塑膠微粒污染是廣受關注的環境議題，其中土壤被視為其主要的匯集處之一。然而，土壤基質的複雜性，特別是有機質的干擾，使塑膠微粒的定量分析極具挑戰。本研究旨在建立並優化一套使用尼羅紅染色法結合螢光顯微鏡來定量土壤中小型塑膠微粒的分析方法。為此，本研究優化前處理流程，首先比較三種消化試劑，包括過氧化氫、硝酸與芬頓試劑去除土壤背景螢光之效率，並評估其對聚丙烯（PP；<100 µm）和聚氯乙烯（PVC；<150 µm）等塑膠微粒完整性的影響，接著探討氯化鈣與氯化鋅等高密度溶液對塑膠微粒的萃取回收率。實驗結果顯示，硝酸是去除土壤背景螢光最有效的試劑，在壤土和黏土中的去除率分別高達 89%與 82%，且對 PP 與 PVC 的表面形態和化學結構僅造成輕微影響。

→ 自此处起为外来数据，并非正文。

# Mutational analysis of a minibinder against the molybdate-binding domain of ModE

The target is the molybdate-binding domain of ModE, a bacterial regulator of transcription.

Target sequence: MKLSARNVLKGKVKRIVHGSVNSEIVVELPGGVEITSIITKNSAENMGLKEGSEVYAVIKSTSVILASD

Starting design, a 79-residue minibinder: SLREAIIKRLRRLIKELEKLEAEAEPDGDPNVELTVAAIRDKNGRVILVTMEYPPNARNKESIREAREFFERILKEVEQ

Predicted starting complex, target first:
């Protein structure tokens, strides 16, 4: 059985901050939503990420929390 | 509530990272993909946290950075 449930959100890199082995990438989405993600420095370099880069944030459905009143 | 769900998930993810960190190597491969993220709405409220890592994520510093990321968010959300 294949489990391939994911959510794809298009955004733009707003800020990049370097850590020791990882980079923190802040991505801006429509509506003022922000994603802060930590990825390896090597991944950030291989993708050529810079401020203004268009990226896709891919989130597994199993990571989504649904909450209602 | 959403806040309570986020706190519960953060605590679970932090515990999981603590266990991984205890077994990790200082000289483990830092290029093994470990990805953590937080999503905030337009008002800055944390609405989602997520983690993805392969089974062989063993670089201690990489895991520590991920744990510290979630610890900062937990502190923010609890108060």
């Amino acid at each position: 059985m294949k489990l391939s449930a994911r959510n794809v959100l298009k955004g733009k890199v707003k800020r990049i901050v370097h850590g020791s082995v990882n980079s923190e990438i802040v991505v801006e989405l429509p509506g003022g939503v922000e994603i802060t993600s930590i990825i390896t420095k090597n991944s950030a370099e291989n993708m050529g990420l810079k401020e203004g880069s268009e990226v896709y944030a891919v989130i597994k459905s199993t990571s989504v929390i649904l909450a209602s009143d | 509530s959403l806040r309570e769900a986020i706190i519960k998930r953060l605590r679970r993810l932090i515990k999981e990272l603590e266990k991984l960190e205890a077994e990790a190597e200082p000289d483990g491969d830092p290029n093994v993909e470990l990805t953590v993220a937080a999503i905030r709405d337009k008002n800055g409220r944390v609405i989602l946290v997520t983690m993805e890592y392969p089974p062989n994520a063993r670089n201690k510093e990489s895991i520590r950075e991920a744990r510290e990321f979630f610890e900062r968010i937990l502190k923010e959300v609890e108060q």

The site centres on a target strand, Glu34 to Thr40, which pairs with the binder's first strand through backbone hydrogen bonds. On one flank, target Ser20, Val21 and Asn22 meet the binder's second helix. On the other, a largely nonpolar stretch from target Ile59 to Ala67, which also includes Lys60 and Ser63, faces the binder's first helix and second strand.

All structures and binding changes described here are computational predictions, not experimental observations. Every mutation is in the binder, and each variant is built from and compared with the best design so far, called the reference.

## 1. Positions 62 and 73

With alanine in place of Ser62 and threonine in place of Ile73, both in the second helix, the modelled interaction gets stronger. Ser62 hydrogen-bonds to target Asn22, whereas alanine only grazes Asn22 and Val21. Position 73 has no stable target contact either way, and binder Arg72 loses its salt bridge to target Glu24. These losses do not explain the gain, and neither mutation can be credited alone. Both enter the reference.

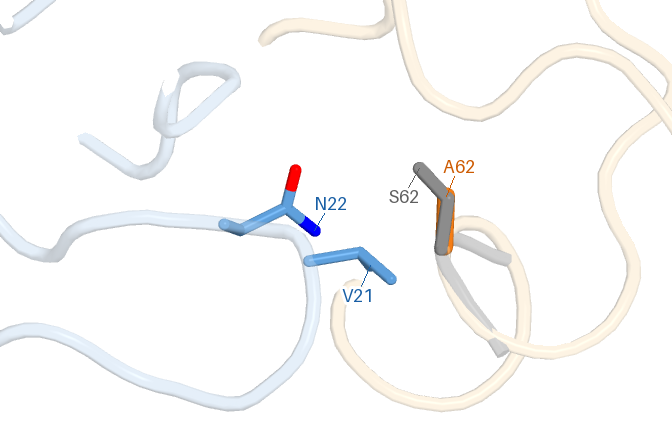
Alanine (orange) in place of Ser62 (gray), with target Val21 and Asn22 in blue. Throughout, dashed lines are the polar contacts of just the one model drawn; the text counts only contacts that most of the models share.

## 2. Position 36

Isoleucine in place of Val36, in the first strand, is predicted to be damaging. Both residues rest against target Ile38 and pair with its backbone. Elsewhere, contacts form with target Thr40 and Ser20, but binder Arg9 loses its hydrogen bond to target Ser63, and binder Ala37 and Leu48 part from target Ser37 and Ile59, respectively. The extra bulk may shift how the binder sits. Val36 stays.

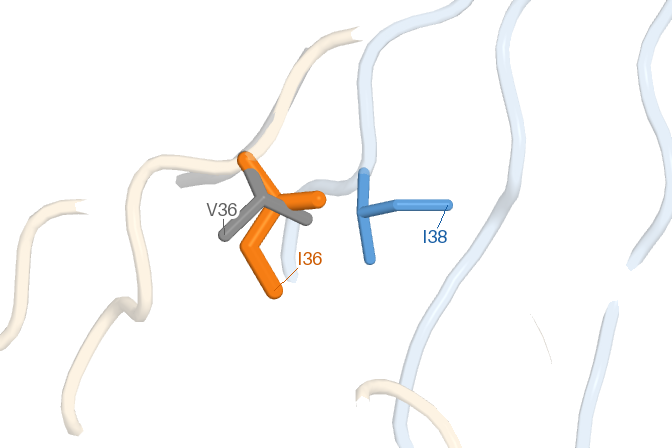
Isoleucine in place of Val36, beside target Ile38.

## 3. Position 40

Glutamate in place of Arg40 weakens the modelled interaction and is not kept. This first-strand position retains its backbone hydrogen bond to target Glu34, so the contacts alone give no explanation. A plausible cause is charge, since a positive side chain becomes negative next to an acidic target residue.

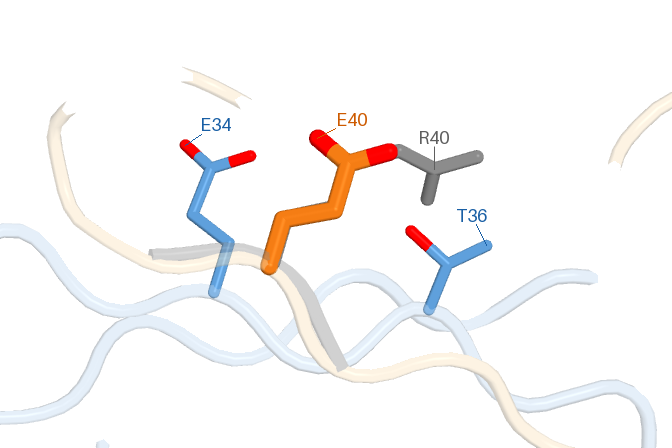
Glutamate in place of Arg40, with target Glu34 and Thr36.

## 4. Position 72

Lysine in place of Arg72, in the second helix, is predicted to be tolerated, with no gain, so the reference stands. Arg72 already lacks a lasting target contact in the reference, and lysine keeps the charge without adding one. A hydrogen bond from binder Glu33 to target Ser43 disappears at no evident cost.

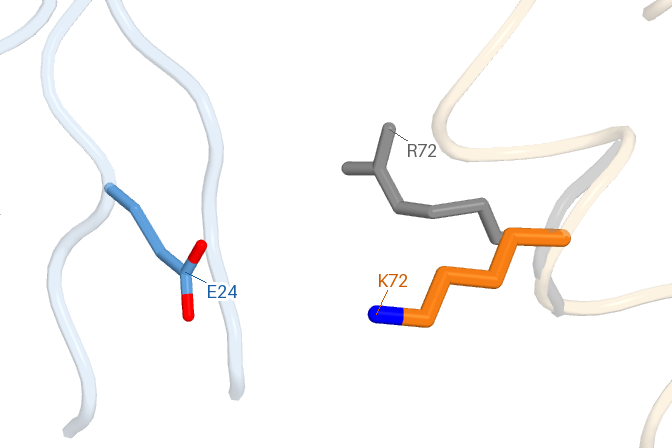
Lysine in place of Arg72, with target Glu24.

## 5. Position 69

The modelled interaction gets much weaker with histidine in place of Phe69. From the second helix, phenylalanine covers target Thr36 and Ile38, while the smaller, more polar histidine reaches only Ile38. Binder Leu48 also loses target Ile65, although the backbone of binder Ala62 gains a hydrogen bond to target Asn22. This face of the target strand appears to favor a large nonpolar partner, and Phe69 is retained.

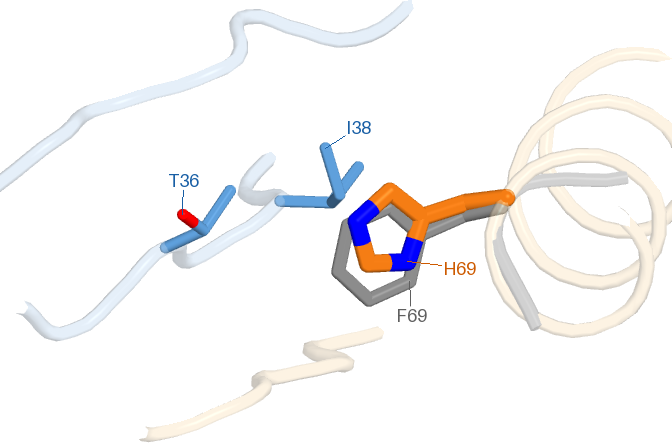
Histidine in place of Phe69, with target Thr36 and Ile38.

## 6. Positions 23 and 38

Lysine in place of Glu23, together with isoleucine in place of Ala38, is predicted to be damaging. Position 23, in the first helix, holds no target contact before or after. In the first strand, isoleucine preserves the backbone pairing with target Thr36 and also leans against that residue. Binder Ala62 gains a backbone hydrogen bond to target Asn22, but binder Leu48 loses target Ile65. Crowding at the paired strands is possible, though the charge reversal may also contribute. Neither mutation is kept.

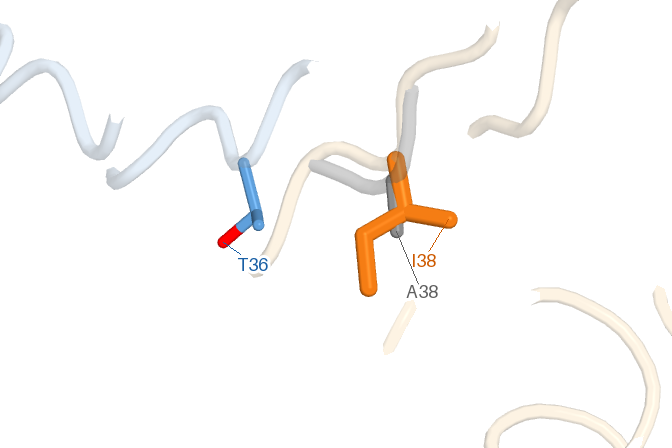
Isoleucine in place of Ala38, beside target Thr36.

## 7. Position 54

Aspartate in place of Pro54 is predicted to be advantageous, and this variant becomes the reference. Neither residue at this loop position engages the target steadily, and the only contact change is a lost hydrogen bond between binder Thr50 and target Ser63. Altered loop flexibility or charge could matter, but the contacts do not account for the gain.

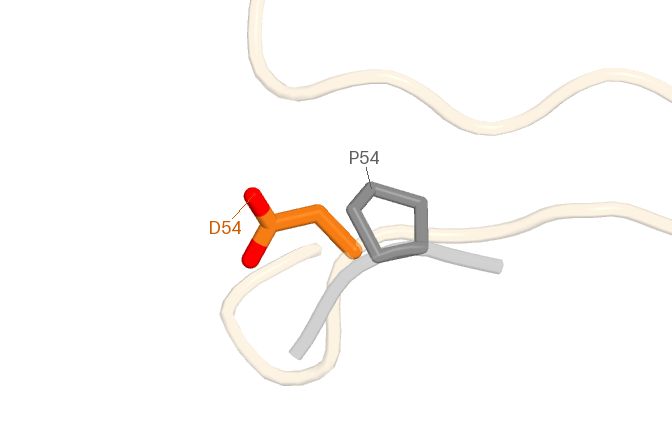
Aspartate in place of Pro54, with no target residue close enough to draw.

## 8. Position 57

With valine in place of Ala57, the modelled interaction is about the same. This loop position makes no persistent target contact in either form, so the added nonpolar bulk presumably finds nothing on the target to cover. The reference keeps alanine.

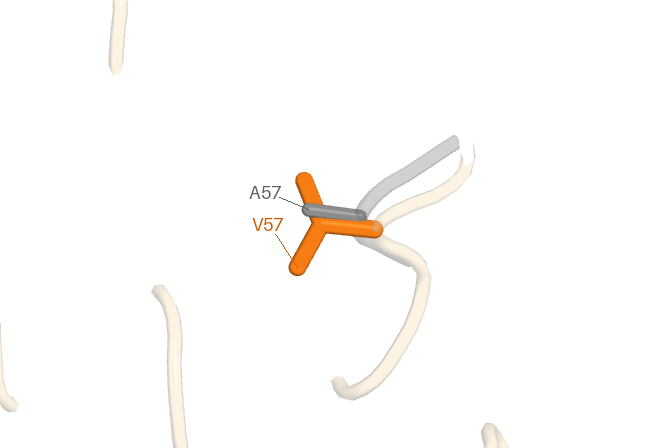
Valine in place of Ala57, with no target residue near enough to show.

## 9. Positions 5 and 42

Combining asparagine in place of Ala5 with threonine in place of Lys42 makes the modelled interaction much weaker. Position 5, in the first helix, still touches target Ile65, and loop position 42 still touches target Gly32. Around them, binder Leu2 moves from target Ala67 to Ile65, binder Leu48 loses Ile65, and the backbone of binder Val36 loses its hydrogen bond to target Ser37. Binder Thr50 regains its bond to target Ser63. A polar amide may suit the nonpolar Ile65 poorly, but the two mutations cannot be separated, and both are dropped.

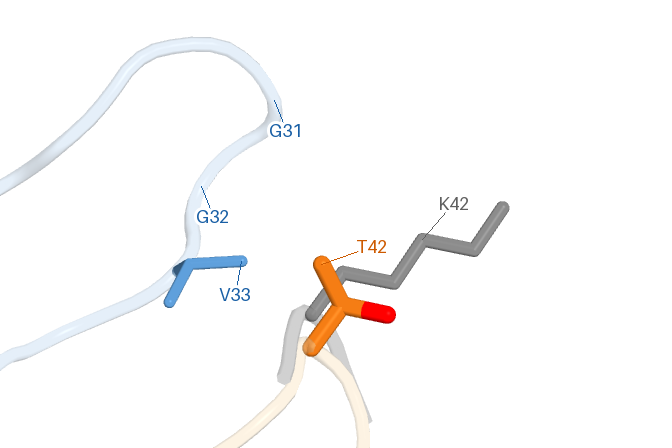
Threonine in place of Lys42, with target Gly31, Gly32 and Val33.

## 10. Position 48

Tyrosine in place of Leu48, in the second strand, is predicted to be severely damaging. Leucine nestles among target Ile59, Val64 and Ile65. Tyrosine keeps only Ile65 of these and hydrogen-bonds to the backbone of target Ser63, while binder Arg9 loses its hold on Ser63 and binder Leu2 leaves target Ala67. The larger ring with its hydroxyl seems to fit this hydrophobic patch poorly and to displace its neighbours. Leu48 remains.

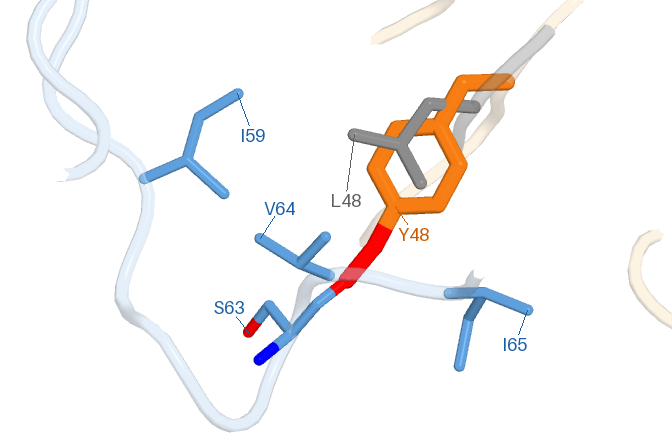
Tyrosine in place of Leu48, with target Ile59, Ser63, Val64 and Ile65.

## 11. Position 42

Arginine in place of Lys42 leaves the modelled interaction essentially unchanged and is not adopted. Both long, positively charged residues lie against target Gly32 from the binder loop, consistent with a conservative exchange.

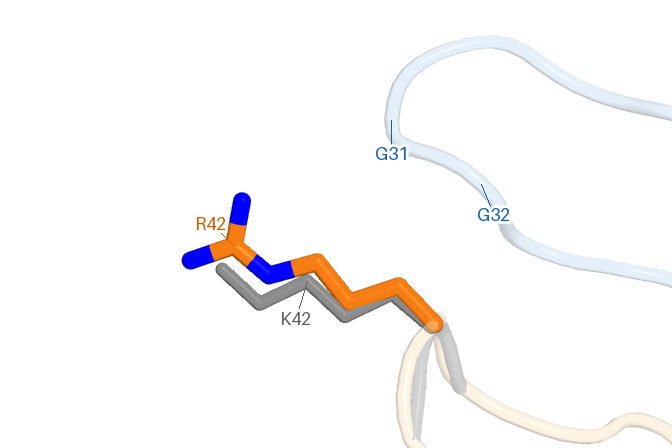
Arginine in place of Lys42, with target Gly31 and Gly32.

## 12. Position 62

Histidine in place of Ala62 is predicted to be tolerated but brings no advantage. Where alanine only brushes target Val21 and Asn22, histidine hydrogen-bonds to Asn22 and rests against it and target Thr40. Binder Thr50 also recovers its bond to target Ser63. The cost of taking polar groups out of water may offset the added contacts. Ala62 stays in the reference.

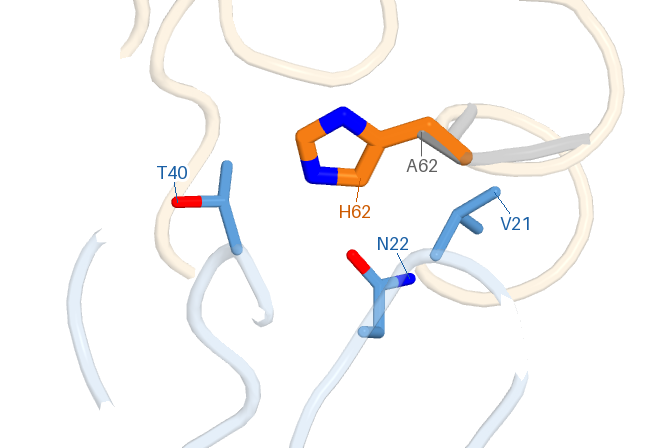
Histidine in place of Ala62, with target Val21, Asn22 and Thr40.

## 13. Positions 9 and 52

使用氯化鈣（1.4 g/cm³）溶液進行兩次萃取，在 PP 與 PVC 的回收率分別達到約 78-80%及 61-70%，考量其效率與較低的環境毒性，氯化鈣被選定為較佳萃取液。本研究應用此優化後的方法分析三處環境樣品，結果顯示農田土壤的塑膠微粒濃度最高（1.04×10⁵ 顆粒/公斤），其次為掩埋場（7.10×10⁴ 顆粒/公斤），公園則最低（4.00×10⁴ 顆粒/公斤）。在所有樣品中以粒徑小於 100 µm 的微粒占多數。綜合上述，本研究提供了一套經過系統性驗證的分析方法，可作為快速評估土壤環境中小型塑膠微粒污染的實用工具。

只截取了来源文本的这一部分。